Lower Merion Fire Chief Charles McGarvey confirmed the fire started on the second floor in a unit where firefighters encountered hoarding conditions as they attacked the blaze.
“The official cause is undetermined, but it appears to have started on top of the stove,” McGarvey said.
The building, where NBA Hall of Famer Charles Barkley owns a condo, has a large number of Jewish residents.
Susan Baron, an advertising account executive at the Jewish Exponent who lives on the third floor, heard her fire alarm go off at 2:15 a.m. She went downstairs to investigate.
“When I got to the second floor you couldn’t see through the window — it was covered in smoke,” she said. She went outside and called 911.
“I heard the sliding glass door explode from the heat and the flames gushing out (of the apartment),’” she said.
Firemen and police soon arrived on the scene, along with the American Red Cross. The latter organization is providing families with shelter in hotel rooms rather than large indoor spaces like gymnasiums during the coronavirus pandemic.
“We were prepared to issue lodging for everyone who needed it, but everyone there had insurance and had arrangements already made,” said Dave Skutnik, regional communications director for American Red Cross Southeastern Pennsylvania.
“Our disaster responders, who are 90% volunteers, were out there just to provide support, emotional support. It’s really tough on families during COVID-19, and then you put a fire on top of it,” he said.
Jay Steinberg, a former senior leadership philanthropy officer with the Jewish Federation of Greater Philadelphia, was staying with his daughter’s family at the time. He didn’t see the damage until later in the day.
“We had been evacuated before for false alarms, so I didn’t expect it to be this bad,” he said.
Lois Kaminsky was staying at her second home in Margate, New Jersey, when the fire occurred. Her business, Home Care Options, which she runs from home, is now displaced. She returned to her second-floor apartment to recover files and was overcome by the smell.
“I was wearing double masks because of COVID-19, but the smell was beyond. I’ve never smelled anything like it,” she said.
She’s in the process of transferring her agency, which provides home care for the elderly and disabled, to her house in Margate.

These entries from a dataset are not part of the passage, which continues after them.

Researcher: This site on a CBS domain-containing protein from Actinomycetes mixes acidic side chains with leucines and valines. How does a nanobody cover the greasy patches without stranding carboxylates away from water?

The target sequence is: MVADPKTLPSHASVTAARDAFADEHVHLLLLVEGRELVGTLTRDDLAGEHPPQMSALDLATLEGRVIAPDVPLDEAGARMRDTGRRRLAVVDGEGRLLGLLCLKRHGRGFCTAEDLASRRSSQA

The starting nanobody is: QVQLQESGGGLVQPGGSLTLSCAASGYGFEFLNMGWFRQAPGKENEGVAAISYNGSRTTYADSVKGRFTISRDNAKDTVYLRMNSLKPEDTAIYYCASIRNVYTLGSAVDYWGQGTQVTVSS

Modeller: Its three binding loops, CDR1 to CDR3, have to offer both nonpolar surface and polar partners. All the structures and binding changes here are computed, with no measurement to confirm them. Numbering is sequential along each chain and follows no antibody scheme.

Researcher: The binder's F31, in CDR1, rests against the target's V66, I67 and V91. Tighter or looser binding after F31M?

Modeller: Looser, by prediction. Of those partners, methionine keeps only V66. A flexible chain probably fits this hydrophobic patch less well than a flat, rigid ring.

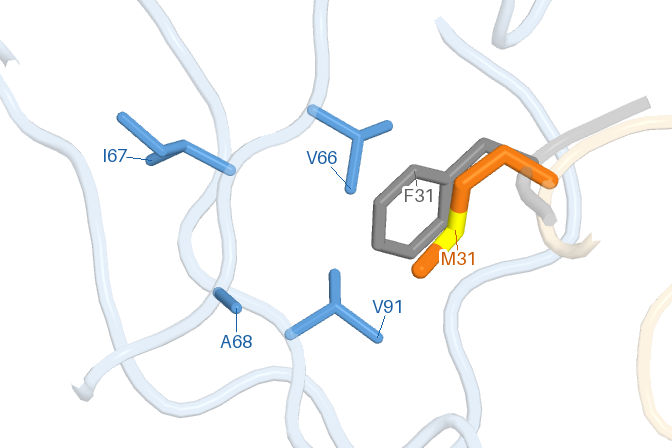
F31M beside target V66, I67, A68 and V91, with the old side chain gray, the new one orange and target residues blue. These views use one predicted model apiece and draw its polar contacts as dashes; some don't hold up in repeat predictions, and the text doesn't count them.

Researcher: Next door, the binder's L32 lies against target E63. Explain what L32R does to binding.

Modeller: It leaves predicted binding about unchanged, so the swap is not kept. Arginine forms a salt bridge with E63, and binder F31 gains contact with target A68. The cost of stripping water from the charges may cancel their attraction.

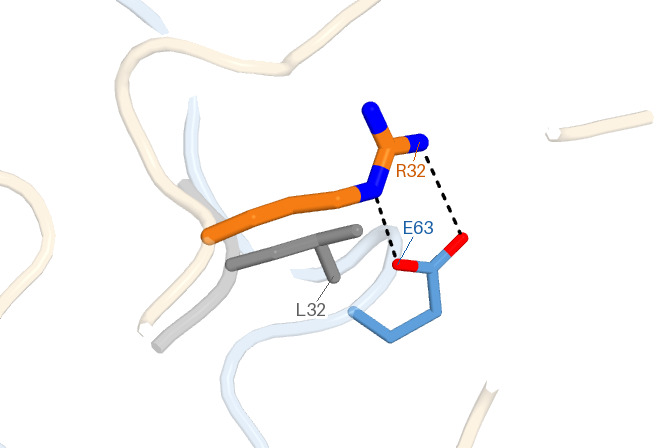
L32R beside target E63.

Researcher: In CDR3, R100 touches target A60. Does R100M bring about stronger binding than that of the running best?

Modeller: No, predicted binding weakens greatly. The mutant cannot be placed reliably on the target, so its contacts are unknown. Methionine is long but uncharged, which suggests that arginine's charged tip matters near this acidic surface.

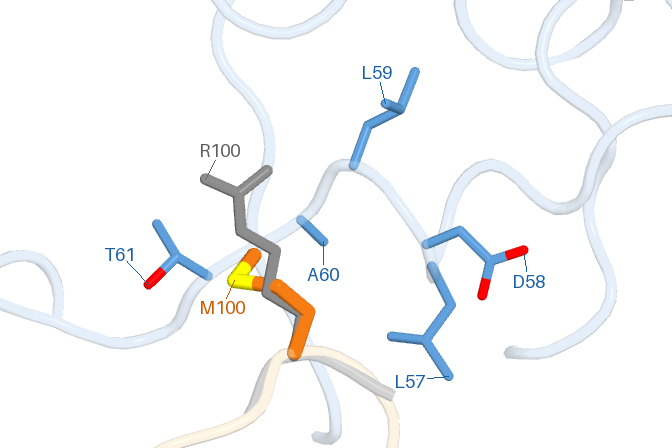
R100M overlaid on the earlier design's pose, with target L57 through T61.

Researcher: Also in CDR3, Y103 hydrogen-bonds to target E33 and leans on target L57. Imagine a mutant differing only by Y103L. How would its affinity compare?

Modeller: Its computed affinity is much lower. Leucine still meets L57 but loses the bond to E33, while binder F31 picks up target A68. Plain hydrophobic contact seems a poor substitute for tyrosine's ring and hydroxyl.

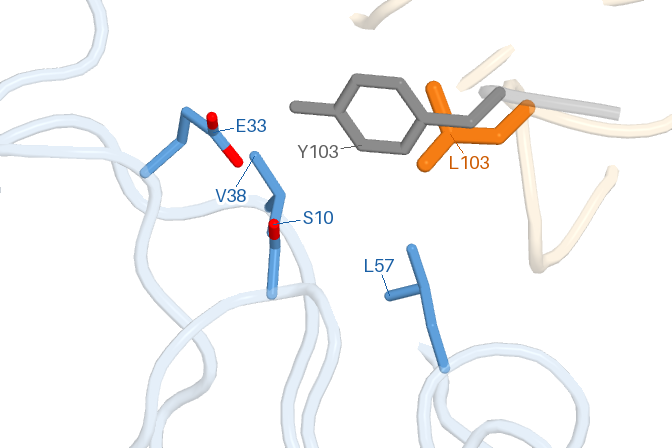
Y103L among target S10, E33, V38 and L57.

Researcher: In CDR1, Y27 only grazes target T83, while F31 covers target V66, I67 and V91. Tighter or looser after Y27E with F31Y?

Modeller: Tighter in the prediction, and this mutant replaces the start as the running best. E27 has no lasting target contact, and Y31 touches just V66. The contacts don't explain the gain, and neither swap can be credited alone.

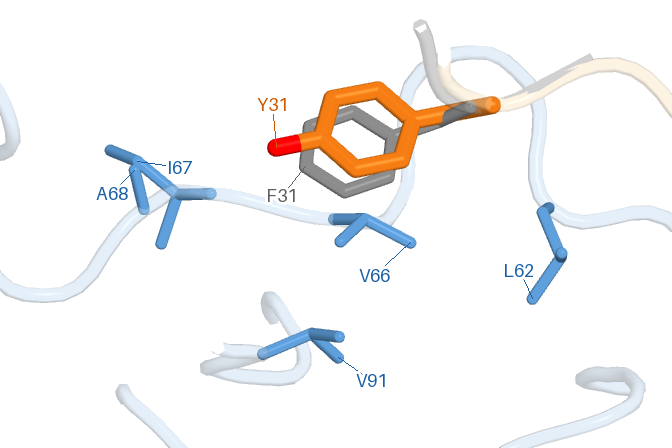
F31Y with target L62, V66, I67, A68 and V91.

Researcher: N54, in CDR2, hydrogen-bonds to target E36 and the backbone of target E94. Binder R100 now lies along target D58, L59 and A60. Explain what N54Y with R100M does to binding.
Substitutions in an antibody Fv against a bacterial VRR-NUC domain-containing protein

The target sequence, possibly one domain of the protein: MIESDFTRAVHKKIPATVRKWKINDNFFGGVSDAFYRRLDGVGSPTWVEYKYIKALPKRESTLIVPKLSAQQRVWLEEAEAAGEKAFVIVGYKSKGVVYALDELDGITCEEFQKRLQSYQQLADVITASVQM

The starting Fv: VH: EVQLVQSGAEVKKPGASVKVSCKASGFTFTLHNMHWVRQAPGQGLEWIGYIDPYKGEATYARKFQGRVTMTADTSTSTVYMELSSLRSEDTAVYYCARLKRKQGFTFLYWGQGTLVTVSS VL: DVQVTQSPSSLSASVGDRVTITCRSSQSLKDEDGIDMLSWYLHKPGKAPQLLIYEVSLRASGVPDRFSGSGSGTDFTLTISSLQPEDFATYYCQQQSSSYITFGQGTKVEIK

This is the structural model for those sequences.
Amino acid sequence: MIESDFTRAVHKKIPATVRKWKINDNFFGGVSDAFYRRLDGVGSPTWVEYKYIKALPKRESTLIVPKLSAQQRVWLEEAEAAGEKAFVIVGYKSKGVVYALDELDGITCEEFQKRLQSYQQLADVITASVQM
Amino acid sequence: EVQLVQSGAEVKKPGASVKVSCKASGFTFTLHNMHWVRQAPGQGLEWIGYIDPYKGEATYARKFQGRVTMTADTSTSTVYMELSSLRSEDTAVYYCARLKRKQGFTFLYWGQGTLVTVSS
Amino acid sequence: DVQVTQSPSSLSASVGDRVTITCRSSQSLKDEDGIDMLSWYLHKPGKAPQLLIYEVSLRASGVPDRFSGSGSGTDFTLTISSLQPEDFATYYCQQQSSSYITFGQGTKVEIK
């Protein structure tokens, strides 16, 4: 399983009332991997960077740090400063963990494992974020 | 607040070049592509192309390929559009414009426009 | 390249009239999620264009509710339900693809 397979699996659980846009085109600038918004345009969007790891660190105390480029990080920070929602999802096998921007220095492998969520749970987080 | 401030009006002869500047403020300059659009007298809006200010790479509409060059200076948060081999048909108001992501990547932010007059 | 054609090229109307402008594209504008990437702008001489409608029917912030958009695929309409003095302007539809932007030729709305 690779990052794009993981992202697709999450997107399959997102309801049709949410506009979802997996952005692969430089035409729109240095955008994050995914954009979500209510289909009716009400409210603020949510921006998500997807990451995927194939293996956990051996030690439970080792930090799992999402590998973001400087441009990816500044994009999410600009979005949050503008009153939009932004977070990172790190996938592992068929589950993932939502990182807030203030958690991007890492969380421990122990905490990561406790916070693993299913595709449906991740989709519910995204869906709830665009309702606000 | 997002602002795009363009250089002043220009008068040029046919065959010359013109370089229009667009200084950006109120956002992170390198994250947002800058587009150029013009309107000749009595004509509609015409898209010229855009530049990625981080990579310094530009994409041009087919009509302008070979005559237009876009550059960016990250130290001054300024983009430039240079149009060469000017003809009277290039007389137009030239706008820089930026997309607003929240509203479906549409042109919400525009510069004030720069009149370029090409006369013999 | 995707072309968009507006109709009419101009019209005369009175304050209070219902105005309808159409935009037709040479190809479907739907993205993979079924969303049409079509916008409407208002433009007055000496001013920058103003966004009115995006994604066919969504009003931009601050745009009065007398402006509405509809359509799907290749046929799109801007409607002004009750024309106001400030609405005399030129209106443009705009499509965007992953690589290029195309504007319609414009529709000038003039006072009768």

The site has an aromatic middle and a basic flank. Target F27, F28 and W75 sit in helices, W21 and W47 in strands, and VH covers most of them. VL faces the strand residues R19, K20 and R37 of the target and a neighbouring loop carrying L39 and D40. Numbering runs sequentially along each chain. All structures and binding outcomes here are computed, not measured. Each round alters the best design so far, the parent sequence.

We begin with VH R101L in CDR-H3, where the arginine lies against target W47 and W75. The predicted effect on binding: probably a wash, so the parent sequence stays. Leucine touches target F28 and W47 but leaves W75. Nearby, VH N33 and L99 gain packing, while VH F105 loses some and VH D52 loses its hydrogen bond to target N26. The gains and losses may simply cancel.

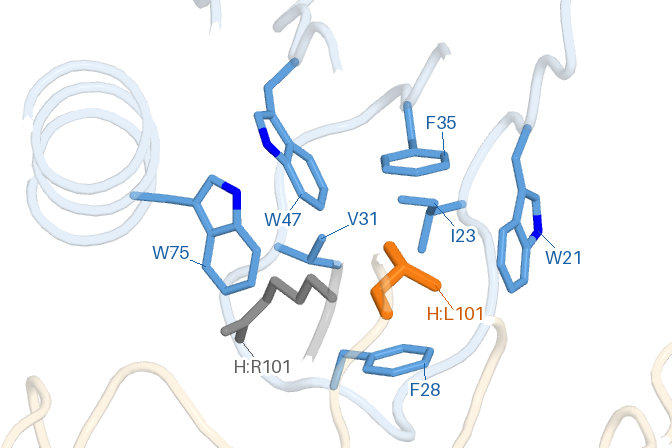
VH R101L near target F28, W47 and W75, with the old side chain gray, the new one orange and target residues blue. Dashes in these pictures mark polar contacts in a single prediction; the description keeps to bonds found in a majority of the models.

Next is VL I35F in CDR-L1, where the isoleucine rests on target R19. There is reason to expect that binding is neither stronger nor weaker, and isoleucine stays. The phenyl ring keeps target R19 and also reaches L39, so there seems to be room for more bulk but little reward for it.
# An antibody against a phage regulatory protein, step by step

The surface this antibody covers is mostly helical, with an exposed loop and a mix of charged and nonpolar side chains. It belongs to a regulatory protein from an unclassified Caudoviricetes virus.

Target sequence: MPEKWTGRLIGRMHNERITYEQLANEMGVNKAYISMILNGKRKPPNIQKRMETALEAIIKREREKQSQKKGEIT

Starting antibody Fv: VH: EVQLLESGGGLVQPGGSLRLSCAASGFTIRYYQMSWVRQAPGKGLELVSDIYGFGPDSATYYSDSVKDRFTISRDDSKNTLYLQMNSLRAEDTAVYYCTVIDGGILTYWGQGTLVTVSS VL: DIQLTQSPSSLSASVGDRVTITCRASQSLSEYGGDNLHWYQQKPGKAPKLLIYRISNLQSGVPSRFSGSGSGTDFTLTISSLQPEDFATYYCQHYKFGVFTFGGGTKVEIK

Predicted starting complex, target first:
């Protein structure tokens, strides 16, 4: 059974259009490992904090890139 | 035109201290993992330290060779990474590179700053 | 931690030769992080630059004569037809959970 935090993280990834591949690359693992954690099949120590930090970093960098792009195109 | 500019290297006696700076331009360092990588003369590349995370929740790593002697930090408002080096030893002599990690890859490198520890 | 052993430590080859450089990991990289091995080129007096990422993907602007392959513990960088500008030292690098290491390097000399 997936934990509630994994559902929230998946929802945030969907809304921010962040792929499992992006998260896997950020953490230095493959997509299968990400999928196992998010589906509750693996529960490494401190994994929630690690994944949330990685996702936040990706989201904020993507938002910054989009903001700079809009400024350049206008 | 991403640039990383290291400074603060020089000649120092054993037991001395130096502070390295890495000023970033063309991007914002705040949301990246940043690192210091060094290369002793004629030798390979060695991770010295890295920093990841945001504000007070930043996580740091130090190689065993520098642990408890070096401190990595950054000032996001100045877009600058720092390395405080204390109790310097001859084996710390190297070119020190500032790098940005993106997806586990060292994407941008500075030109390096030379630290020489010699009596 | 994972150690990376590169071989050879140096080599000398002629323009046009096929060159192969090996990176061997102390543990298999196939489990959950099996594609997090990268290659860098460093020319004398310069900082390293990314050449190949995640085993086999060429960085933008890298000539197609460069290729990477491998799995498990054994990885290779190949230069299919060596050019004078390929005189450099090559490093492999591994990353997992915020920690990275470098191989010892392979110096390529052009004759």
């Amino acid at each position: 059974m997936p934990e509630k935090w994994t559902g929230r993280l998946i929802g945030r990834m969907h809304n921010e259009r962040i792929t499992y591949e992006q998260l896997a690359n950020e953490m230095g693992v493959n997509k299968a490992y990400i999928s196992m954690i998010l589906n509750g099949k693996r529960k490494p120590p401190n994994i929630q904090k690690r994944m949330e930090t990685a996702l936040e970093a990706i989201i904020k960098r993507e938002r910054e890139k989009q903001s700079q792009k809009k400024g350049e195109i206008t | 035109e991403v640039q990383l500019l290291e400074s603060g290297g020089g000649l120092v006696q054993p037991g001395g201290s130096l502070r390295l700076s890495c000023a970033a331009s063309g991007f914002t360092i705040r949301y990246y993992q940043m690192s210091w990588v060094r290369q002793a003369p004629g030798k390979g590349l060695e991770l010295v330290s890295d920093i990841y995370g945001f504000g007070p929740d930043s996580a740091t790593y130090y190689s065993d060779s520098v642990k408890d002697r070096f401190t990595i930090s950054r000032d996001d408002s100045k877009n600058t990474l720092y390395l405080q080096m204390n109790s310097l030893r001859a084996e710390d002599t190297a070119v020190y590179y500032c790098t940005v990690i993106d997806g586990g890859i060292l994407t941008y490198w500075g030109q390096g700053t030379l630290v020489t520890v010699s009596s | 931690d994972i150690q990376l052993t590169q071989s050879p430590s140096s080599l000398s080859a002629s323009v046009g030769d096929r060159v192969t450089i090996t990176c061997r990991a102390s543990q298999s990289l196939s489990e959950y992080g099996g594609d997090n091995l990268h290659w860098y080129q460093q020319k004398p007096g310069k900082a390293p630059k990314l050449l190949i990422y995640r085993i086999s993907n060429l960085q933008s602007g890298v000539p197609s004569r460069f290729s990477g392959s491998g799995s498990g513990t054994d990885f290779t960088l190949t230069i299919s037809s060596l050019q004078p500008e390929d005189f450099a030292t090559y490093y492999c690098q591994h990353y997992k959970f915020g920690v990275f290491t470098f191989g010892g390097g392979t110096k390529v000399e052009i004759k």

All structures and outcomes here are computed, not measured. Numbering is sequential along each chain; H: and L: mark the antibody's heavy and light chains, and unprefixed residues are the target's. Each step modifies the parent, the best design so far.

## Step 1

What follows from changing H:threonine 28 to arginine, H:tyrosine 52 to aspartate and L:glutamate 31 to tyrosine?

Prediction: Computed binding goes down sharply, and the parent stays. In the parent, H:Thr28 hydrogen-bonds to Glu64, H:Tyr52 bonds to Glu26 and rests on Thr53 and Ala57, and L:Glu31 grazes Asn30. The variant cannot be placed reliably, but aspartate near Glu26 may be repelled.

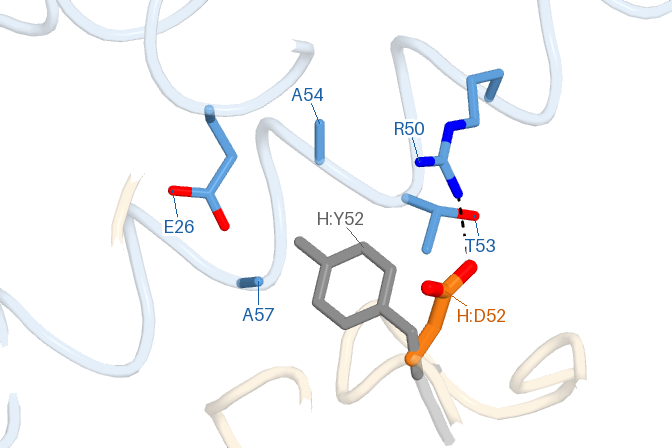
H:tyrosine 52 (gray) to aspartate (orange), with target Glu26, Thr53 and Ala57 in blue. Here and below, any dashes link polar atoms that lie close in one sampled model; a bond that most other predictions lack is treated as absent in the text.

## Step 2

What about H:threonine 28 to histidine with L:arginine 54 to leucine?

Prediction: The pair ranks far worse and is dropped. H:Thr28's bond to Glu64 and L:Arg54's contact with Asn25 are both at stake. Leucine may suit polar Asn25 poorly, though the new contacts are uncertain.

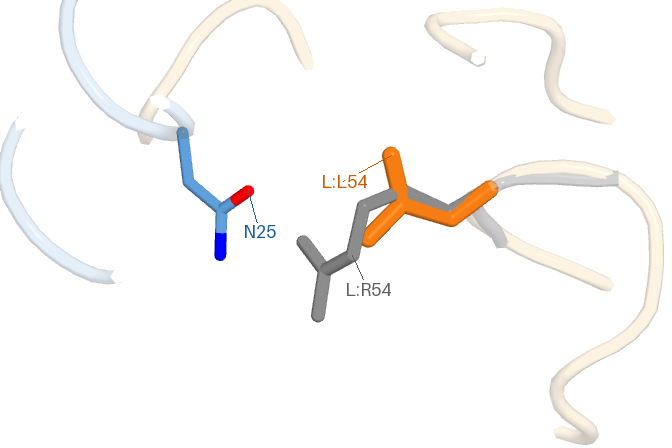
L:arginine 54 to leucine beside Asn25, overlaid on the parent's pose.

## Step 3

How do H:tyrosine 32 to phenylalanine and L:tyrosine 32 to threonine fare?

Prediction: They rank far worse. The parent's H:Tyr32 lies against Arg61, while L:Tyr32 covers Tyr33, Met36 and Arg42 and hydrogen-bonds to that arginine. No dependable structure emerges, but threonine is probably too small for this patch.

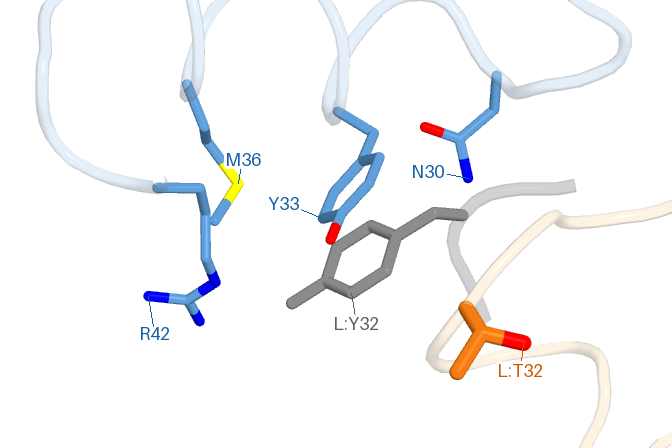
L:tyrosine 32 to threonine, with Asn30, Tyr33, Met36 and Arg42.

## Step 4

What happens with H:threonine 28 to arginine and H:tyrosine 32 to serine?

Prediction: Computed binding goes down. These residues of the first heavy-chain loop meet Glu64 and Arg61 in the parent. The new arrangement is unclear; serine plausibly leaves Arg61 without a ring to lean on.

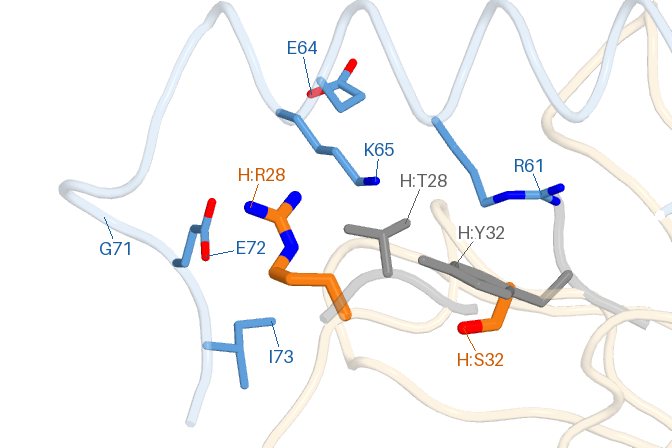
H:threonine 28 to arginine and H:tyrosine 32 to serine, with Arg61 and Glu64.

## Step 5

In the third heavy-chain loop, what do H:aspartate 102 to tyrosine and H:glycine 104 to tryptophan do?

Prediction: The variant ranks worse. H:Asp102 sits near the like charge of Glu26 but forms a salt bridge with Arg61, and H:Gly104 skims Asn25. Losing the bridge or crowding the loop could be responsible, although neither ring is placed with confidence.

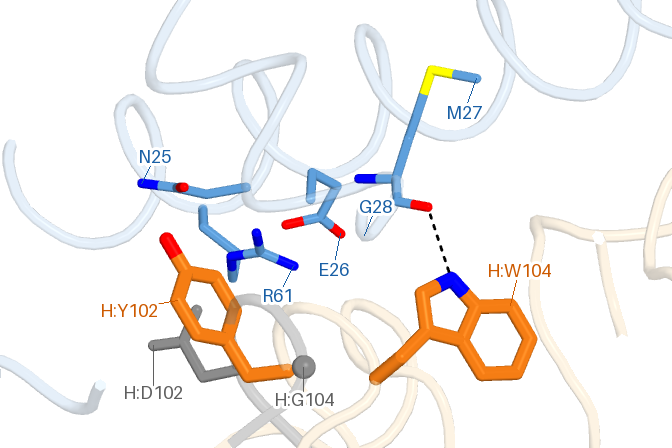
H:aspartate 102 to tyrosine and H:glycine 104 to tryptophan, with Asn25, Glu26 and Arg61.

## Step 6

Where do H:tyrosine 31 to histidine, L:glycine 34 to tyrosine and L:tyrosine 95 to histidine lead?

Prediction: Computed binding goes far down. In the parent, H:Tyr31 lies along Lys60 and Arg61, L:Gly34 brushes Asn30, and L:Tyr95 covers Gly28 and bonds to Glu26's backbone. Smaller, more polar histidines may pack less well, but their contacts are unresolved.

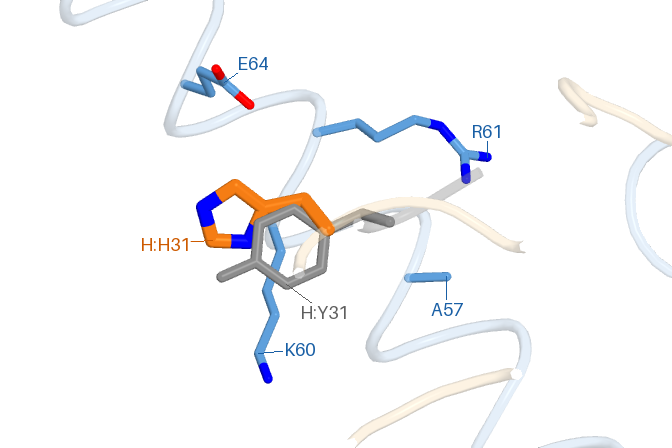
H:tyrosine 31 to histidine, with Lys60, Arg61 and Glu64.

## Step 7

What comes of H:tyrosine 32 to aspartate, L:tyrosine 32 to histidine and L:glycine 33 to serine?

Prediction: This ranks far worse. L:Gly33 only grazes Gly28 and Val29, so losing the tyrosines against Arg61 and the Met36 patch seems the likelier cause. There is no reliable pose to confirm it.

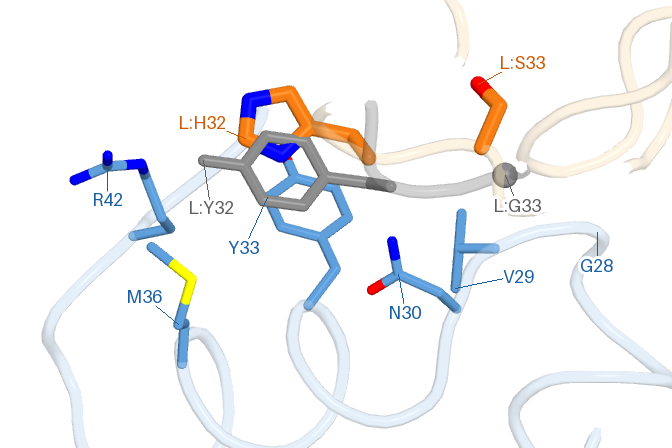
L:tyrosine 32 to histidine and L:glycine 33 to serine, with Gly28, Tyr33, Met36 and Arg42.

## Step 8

For other residents, finding new housing was complicated by the coronavirus pandemic. Many are staying at the Marriott Hotel in Conshohocken.
“We’re very lucky. We’re trying our best to make it a home the best that we can,” Betsy Klausman said of the hotel room where she and her husband, Michael, are staying.
“There are no services. No maid service, no restaurant, no bar, no room service. The only thing we have is a room. Consequently, I am making the beds, and my husband is spraying the bathroom with Lysol,” she said.
The couple has made trips back to their apartment to pick up essential items.
“The second floor where the fire took place looks like a war zone,” she said.